ルーツの地・グジャラート州は、インドでも珍しい禁酒の州。「飲みに行こうよ」の誘いがビールではなくチャイになる土地で、各家庭・各店が競うようにチャイの味を磨いてきました。ジンジャーのピリ辛、カルダモンの爽やか、レモングラスやミントのハーブチャイ。アナンのチャイの棚は、この文化の直輸入です。世界には他にも、練乳で作るハイデラバードの濃厚なイラニチャイ、コルカタの深夜食堂で仕上げにサフランを浮かべる一杯など、土地の数だけチャイがあります。
よくある質問
- チャイとはどんな飲み物?……茶葉を水から煮出し、ミルクと甘み、多くの場合スパイスを合わせたインドのミルクティーです。ポットで蒸らす紅茶と違い「煮出す」のが本質で、濃い茶葉にミルクの甘さとスパイスの香りを重ねます。
- チャイとマサラチャイの違いは?……インドでチャイは本来「お茶」全般のこと。スパイス入りのものを区別してマサラチャイと呼びます。日本で「チャイ」といえば、ほぼマサラチャイを指しています。
- 茶葉は何を使えばいい?……粒状のアッサムCTCがおすすめです。
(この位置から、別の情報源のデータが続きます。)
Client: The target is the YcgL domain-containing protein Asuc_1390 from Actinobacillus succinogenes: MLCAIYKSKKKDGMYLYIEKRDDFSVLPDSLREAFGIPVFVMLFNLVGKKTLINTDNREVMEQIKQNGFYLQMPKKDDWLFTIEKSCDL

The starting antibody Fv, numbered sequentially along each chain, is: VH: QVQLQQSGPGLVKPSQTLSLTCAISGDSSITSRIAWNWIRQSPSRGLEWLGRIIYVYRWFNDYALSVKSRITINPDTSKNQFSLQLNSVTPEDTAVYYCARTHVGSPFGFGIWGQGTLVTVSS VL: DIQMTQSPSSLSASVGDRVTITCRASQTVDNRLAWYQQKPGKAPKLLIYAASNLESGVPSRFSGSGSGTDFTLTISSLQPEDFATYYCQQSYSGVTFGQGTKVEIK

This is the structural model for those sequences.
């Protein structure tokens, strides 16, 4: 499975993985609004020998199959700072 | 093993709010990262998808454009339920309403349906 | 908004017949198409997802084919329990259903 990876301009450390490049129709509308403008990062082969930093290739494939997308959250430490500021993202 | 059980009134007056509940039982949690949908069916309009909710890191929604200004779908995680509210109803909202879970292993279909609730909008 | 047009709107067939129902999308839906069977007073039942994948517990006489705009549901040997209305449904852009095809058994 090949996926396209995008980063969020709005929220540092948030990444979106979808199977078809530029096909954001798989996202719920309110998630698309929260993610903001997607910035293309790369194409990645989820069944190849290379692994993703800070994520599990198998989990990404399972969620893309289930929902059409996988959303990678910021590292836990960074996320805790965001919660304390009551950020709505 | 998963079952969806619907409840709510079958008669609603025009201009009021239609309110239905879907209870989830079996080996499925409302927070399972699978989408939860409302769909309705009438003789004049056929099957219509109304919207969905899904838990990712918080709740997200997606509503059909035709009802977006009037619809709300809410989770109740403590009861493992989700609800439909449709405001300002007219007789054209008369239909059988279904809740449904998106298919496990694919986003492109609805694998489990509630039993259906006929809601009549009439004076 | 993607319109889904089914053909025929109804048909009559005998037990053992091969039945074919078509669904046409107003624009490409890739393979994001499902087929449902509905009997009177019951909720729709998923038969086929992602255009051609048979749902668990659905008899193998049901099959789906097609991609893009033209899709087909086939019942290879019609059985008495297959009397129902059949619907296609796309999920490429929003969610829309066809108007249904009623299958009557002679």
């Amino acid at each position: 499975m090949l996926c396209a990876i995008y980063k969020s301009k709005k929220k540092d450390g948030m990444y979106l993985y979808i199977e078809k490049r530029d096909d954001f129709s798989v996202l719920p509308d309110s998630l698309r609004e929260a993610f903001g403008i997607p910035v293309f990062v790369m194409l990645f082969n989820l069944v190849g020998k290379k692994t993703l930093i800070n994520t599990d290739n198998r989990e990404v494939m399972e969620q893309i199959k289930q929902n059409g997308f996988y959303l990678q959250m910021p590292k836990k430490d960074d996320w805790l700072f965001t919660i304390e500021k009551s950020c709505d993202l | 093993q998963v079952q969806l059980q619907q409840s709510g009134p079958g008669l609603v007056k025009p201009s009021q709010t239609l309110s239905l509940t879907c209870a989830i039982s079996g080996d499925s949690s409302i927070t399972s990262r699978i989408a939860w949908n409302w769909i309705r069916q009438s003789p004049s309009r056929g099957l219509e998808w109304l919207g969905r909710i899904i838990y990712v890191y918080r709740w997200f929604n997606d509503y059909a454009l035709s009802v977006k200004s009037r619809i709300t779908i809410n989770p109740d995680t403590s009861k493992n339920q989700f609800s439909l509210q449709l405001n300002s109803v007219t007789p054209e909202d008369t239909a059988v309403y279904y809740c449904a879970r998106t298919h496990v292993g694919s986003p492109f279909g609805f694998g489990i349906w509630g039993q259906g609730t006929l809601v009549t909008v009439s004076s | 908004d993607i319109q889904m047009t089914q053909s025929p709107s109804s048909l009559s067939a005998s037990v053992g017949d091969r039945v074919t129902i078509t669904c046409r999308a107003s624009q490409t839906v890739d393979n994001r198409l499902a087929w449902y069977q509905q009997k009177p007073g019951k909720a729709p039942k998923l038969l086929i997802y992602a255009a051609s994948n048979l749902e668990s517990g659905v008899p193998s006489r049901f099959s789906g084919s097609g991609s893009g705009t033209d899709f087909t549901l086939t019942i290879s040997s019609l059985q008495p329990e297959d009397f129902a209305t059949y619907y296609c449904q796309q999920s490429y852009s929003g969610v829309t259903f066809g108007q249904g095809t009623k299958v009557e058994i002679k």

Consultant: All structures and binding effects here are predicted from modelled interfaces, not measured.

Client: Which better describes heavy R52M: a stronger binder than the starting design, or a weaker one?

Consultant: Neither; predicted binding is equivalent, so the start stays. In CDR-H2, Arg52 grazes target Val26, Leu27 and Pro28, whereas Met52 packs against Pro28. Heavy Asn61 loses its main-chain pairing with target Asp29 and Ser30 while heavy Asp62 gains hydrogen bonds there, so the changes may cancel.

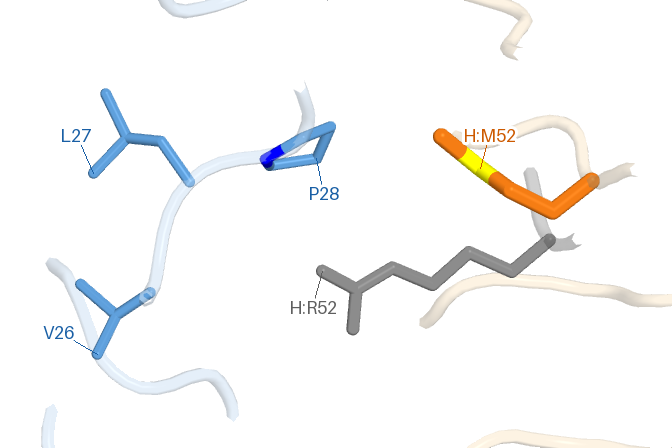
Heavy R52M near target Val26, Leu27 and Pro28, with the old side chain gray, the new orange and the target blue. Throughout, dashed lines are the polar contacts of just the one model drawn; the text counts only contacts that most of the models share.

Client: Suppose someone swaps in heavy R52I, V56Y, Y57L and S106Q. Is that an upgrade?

叩いて・ちぎって・丸める製法で短時間で濃く出るように作られていて、ミルクに負けない強さが出ます。ほうじ茶や緑茶でも作れますが、その場合は茶葉に合わせてスパイスの構成を変えるのがコツです。
- ミルクと水の比率は?……基本は水:牛乳=1:1。寒い時期はミルクの割合を増やすと美味しくなります。順番は気にせず、全材料を鍋に入れて「沸騰を3回繰り返す」のがバラッツの教える手順です。
- なぜ沸騰を3回繰り返すの?……茶葉・ミルク・スパイスの味が馴染むからです。泡がふくれ上がったら火を止め、落ち着いたらまた沸かすを3回。バラッツの祖母から伝わる「3回やりなさい、美味しくなる」の教えで、一度で済ませたものとは味が違います。最後に蓋をして1分蒸らすとさらにまとまります。
- 豆乳やオーツミルクでも作れる?……作れますが、煮出すと分離しやすいので手順を変えます。水+茶葉+スパイス+砂糖だけを煮出して漉し、温めた植物性ミルクと後から合わせてください。
- 砂糖は入れるべき?……本場のチャイはしっかり甘いのが標準で、甘みが渋みと香りをまとめる役割を持ちます。まずは1カップに小さじ1〜2で試して、好みで調整を。黒糖やジャグリー(インドの含蜜糖)を使うとコクが出ます。
- カフェインが気になる時は?……ルイボスで作るチャイなら、ノンカフェインで寝る前でも安心です。ルイボスジンジャーチャイのブレンドは、お客さまのリクエストに応えて数ヶ月の試作を経て生まれました。